Не успела старшая сестра толком расспросить, не успела хитро разузнать хоть что-нибудь, заведующий уже ускользнул к дальней лестнице, ненасытно и нервно курить. Из приоткрытой двери его кабинета струился тусклый свет и тут же бесследно растворялся, поглощаемый сумраком отделения. Не укрылась эта легкомысленно оставленная лазейка от зорких глаз ординатора, который уважительно позволил заведующему потеряться в дали и тогда уж вороватой тенью скользнул в его кабинет.

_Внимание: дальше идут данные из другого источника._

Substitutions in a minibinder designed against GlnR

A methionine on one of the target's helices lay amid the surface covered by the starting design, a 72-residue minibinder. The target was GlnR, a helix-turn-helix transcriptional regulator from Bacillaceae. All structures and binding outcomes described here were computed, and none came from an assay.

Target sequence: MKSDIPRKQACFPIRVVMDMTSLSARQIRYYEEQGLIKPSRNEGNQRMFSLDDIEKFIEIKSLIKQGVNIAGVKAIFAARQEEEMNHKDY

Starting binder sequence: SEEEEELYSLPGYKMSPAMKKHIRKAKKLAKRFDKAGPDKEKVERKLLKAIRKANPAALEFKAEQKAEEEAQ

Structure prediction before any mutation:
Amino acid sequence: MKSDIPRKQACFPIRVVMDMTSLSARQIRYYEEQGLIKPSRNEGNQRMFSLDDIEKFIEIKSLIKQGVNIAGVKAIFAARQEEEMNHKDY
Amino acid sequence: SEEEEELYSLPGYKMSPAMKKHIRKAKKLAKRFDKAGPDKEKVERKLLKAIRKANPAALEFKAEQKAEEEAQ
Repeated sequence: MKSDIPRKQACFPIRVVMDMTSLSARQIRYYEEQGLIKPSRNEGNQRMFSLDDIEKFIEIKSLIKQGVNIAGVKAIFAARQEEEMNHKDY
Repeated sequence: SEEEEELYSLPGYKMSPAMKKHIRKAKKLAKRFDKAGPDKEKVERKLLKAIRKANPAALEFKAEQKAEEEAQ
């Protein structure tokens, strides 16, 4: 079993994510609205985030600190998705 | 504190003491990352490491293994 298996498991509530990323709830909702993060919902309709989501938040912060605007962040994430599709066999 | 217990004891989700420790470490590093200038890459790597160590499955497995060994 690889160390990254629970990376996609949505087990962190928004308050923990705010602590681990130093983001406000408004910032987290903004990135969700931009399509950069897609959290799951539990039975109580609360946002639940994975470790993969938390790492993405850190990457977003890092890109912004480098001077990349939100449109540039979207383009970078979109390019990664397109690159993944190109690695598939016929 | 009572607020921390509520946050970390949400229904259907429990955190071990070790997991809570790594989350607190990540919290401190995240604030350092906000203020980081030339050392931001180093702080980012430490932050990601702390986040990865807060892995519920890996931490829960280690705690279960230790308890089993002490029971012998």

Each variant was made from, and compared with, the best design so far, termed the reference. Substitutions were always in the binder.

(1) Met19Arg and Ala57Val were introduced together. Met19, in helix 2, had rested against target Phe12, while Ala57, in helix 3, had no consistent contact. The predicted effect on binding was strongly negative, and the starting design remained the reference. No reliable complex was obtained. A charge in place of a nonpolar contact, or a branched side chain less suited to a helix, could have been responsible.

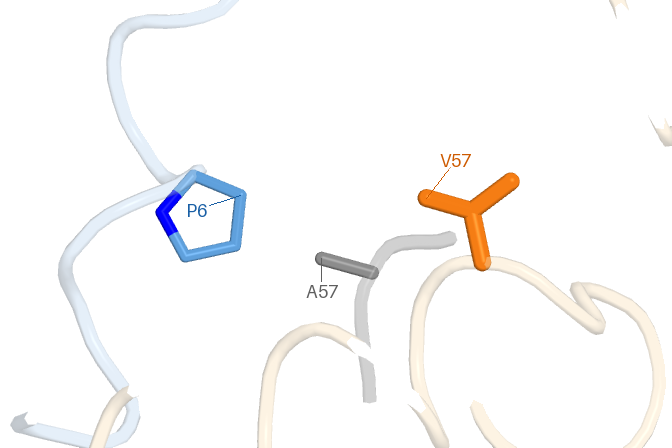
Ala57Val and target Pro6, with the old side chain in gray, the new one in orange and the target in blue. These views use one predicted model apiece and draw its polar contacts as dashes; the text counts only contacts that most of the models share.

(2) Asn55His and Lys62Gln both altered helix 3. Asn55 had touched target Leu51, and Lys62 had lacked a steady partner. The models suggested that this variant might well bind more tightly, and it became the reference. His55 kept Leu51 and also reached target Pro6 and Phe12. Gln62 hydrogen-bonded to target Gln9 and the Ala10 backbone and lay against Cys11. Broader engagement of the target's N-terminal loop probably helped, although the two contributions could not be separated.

За столом заведующего, изогнувшись на краешке кресла, Вадим Самойлович изучал рентгеновский снимок через старый, давно списанный проектор. Солнце, отстраненное занавеской, пробивалось в небольшую комнатку, облицованную темным деревом, озаряло неуместной радостью июньского утра коричневый диванчик, изукрашенный седыми дырами от сигарет, оброненных заведующим в изможденном полусне после многочасовых операций. Ветхая мебель, казалось, страдала от тесноты и с огромным трудом сдерживалась, чтобы не чихнуть от пыльной тяжести нагроможденных в кабинете бумаг. На небольшом журнальном столике, на блеклом комоде, на письменном столе, возле окна в беспорядке валялись листы статей, отчеты, выписки, медицинские журналы, увесистые перекошенные справочники. Черный низенький сервант ежился от тусклых рюмок и бесхозных чашек с недопитым чаем или ржавым последом некогда горчившего в них кофе.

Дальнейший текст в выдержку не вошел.